Having a bot that can deal with channel management (bans, ops, warnings, and user-wrangling) is something I've been thinking about. If someone uses the bot to message all the ops, though, it shouldn't create a github ticket (privacy is protection against harassment, as gittip found out).

Anything that might require public comment, however, should be in a public, persistent forum. Github issues is just one possibility. We could give the bot some API controls to mitigate needing a Github account though...

Or I could finally rewrite that issue tracker that I keep meaning to fix... But when it comes to asking me to write software, bet against it :p

AMcBain commented 9 years ago

I have a license to JIRA, it expires later this year but installs keep working afterwards, I just can't get more updates until I pay up again. It can handle 10 users max (So 9, seeing as I would be there automatically). I could set that up again. It would make everything private, but I think we can configure it so certain projects or some such are publicly visible to anyone.

pudly commented 9 years ago

Is there something we can't do on github that facilitates JIRA? I have spare private github repos as well, although considering the open source nature of this channel, i don't think anything needs to be private per se.

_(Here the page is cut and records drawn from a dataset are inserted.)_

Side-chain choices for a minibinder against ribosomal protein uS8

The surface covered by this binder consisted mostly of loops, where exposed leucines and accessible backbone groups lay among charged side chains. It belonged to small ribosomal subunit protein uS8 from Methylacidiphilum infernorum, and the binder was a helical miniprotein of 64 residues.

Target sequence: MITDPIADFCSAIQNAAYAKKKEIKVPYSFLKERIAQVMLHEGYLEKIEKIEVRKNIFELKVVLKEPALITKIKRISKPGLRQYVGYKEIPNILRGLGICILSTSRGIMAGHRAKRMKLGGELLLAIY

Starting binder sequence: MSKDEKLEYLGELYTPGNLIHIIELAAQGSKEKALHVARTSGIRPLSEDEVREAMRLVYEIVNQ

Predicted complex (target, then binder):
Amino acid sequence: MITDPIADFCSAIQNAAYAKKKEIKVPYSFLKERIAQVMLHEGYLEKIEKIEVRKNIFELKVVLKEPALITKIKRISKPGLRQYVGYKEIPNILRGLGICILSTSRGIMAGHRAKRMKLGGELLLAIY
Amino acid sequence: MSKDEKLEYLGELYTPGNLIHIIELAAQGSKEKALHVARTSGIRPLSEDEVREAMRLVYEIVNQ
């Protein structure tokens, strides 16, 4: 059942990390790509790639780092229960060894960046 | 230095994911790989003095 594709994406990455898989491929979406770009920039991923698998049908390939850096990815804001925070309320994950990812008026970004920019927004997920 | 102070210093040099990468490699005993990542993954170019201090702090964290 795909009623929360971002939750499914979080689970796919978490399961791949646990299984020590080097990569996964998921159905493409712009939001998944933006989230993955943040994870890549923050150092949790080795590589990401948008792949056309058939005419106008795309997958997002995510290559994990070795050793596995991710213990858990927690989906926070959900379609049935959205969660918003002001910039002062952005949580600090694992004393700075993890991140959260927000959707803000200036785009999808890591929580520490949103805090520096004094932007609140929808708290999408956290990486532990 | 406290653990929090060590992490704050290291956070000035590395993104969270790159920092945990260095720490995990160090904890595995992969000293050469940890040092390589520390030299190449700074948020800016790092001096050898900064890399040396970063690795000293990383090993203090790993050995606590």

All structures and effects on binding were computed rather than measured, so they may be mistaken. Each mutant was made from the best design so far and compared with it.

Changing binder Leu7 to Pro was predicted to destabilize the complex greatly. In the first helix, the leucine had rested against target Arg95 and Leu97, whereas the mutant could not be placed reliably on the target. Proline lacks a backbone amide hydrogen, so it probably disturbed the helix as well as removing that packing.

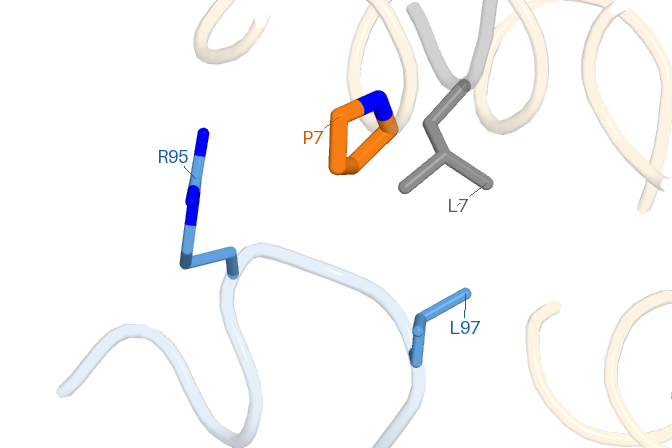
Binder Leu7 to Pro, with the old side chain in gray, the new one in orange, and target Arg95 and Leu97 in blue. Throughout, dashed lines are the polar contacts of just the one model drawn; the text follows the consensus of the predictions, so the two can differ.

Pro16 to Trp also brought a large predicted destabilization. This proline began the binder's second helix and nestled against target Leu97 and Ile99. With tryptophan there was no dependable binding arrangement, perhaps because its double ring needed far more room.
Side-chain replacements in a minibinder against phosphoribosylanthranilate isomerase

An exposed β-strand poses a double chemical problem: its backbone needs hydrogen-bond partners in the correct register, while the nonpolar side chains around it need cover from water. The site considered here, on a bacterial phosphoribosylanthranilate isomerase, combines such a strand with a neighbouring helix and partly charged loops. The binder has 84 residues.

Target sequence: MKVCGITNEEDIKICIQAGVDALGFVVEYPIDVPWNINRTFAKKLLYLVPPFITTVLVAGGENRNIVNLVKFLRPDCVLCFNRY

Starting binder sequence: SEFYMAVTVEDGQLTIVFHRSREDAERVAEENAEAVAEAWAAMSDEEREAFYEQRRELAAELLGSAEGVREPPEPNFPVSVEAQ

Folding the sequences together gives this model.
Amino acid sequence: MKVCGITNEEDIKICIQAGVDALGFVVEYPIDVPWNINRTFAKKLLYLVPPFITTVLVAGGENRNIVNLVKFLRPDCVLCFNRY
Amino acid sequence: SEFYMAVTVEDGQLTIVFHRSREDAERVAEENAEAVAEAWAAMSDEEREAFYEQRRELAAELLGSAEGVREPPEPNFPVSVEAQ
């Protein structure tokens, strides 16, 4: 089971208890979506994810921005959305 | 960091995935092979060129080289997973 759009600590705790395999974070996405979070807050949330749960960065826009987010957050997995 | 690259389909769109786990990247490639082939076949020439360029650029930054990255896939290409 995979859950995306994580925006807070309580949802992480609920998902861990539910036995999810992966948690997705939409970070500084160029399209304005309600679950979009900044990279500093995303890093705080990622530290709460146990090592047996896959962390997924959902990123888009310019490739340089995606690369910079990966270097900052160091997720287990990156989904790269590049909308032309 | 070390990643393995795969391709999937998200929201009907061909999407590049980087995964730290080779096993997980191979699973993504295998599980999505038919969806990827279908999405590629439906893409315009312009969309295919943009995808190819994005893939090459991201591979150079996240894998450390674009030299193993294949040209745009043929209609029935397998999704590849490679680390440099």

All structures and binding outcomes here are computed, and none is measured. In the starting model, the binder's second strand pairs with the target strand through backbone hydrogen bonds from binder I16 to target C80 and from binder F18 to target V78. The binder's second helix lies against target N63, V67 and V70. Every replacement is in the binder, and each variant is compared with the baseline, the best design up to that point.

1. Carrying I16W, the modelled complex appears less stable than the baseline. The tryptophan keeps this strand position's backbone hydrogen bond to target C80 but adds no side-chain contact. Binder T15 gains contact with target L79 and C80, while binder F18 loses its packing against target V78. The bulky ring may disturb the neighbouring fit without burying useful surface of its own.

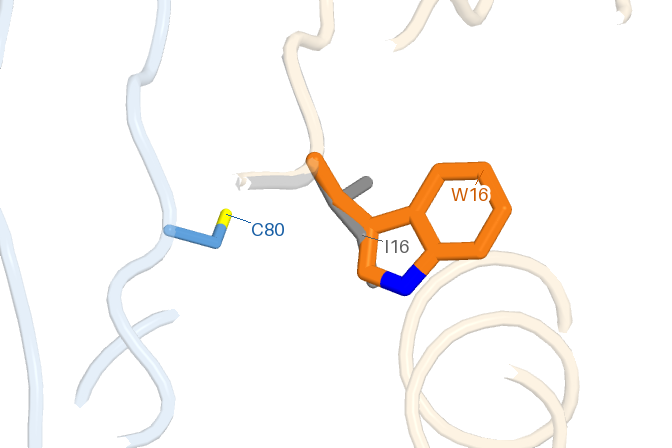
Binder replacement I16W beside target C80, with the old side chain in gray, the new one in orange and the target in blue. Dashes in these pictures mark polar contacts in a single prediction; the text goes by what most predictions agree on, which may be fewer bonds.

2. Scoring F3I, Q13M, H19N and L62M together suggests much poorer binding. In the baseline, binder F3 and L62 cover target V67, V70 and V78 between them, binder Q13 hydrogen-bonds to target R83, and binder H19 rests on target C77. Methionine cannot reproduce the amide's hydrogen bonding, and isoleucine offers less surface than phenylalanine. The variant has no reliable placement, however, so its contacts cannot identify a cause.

Or am I missing something?

oksushi commented 9 years ago

+1 for keeping it all public.

preaction commented 9 years ago

http://geekfeminism.wikia.com/wiki/Radical_transparency

Radical transparency can be dangerous to marginalised people, because it may provide additional information that abusers can use to target them.

I think our default should be public, on Github, but we should have private channels of communication if people wish to use them (a bot, an e-mail address, freenode's memoserv). All we need to do is include those in the list of ways to get in contact with us, putting "Open a Github Issue" first on that list.

AMcBain commented 9 years ago

Well I wasn't meaning private / go dark, more so commenting to the

If someone uses the bot to message all the ops, though, it shouldn't create a github ticket (privacy is protection against harassment, as gittip found out).

AMcBain commented 9 years ago

I have known channels to have private channels that require a key to get in where all the ops hang out and can discuss stuff with everyone which allows more inter-person communication out of the public if needed that personal messages don't provide. Doing a memo through memoserv works too, but you'd have to send one to everyone. You can though configure memoserv to send you e-mails when you get a memo. I have that flag on, but I can't really deal with such things while at work so it ends up just being a reminder to go check memoserv next time I log on.

preaction commented 9 years ago

css-ops is an option. It doesn't have to even be keyed, it could be +m, where anyone talking is only seen by the moderators, so people could then express their issue with only the moderators (ops) seeing what is being said.

preaction commented 9 years ago

css-ops is what we did. We should add some links to here from the website, but that can be another ticket.